Is closed by end plates 23 and 24 at both ends of the inner and outer double pipes 21 and 22, respectively, and a primary steam chamber 25 is provided inside the inner pipe 21 and a secondary side steam chamber 25 is provided between the inner and outer pipes 21 and 22. The primary side nozzles 1 of a plurality (here, five) of injection nozzles are formed on the inner wall of the inner pipe 21 and the secondary side nozzles 2 are supported on the outer wall of the outer pipe 22, respectively. There is. An air passage 27 that connects the secondary air chamber 26 and the high-pressure jet port 8 is formed in the meat wall portion of the secondary nozzle 2.

The other constitution, action and effect of the injection nozzle according to this embodiment are the same as those of the above-mentioned respective embodiments, and in the soot blower using this injection nozzle, the pressure from each injection nozzle is several times that of the conventional one. A mixed gas of propulsive steam and compressed air is ejected. Therefore, it becomes possible to sufficiently blow out the soot by spraying for a short time.

[0026]

As described above, in the injection nozzle of the present invention, the nozzle has a two-stage structure and the primary fluid ejected at a high speed is mixed with the secondary fluid having a higher pressure than this at a higher speed. It is possible to generate a shock wave and jet the airflow with a pressure or a propulsive force that is several times the supply pressure.

[Brief description of drawings]

FIG. 1 is a sectional view of an embodiment of the present invention.

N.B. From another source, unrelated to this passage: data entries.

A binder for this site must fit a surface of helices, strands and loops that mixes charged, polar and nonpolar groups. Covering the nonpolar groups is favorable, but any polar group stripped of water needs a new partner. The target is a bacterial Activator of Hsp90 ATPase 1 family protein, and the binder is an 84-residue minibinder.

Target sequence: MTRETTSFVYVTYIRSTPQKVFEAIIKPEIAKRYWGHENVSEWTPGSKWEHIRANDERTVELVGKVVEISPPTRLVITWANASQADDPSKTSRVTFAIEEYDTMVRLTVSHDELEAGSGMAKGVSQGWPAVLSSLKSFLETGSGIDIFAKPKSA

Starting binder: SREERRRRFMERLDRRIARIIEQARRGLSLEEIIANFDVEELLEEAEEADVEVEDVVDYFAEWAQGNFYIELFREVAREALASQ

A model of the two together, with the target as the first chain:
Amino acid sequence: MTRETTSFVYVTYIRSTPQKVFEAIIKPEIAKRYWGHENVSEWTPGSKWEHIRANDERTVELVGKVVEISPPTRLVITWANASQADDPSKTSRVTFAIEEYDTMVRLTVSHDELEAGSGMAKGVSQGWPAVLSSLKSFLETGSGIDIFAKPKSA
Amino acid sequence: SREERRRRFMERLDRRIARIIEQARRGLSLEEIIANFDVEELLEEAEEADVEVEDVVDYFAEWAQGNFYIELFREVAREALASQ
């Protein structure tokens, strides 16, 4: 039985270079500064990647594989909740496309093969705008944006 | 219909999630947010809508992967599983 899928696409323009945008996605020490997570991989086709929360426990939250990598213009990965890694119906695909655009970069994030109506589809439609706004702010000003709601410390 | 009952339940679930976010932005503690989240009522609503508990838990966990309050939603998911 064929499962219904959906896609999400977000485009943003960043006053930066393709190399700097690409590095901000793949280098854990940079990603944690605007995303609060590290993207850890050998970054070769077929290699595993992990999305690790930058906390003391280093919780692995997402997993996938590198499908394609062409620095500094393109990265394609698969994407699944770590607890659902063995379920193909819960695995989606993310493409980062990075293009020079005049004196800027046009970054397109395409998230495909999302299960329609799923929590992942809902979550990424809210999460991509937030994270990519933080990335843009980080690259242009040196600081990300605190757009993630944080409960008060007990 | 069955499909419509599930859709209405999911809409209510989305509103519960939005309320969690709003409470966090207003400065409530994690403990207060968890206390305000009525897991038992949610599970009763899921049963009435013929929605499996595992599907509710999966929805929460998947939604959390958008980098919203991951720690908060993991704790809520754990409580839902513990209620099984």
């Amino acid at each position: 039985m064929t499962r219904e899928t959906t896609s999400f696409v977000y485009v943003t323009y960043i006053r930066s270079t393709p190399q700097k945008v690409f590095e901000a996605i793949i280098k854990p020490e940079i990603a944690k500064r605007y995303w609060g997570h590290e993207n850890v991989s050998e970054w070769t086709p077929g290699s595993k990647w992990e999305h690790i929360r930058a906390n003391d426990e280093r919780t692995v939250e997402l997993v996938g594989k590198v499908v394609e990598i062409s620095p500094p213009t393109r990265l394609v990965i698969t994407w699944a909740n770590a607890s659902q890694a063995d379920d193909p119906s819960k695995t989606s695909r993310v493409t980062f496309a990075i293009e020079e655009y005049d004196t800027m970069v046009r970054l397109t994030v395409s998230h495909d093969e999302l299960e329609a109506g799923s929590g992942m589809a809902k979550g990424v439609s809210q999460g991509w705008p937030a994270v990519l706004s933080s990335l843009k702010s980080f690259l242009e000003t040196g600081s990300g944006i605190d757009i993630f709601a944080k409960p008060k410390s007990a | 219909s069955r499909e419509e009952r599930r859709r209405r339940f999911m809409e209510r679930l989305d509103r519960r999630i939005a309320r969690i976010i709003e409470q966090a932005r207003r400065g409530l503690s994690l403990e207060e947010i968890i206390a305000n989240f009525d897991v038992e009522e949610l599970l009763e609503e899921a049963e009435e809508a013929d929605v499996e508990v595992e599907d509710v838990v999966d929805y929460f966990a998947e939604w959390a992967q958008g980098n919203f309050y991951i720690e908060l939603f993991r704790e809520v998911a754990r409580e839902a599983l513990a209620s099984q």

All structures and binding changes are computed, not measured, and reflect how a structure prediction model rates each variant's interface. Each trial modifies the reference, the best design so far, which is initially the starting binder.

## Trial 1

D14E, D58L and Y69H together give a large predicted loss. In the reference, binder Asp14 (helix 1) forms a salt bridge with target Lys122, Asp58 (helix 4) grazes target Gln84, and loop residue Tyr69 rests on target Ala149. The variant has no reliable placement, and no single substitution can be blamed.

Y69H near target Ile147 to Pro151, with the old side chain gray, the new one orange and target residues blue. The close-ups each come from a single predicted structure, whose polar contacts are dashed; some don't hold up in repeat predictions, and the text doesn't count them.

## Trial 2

FIG. 2 is a sectional view of another embodiment of the present invention.

FIG. 3 is a partially cutaway side view of a sootblower according to another embodiment of the present invention.

[Explanation of symbols]

 1 Primary Nozzle 2 Secondary Nozzle 3 Outlet 4 Entrance 5 Mixing Chamber 6 Throat 7 Outlet 8 High Pressure Jet

Claims (4)

[Claims] 1. A primary side nozzle for injecting a primary fluid at a high speed and an inlet of the primary side nozzle, which is continuous with the outlet of the primary side nozzle, has a diameter larger than the outlet diameter of the primary side nozzle, and the flow passage cross-sectional area is gradually narrowed. A secondary nozzle and a high-pressure jet that is opened around the primary nozzle at the inlet of the secondary nozzle and ejects a secondary fluid from the primary nozzle toward the center of the primary fluid at a pressure higher than that of the primary fluid. An injection nozzle having an outlet. 2. The injection nozzle according to claim 1, wherein the primary fluid is saturated steam and the secondary fluid is room temperature air. 3. The injection nozzle according to claim 1, wherein the throat portion of the secondary side nozzle is provided with a spiral groove or protrusion that gives a swirling component to the fluid passing through the throat portion. . 4. The injection nozzle according to claim 1, wherein a throat diameter of the secondary side nozzle is formed to be equal to an outlet diameter of the primary side nozzle.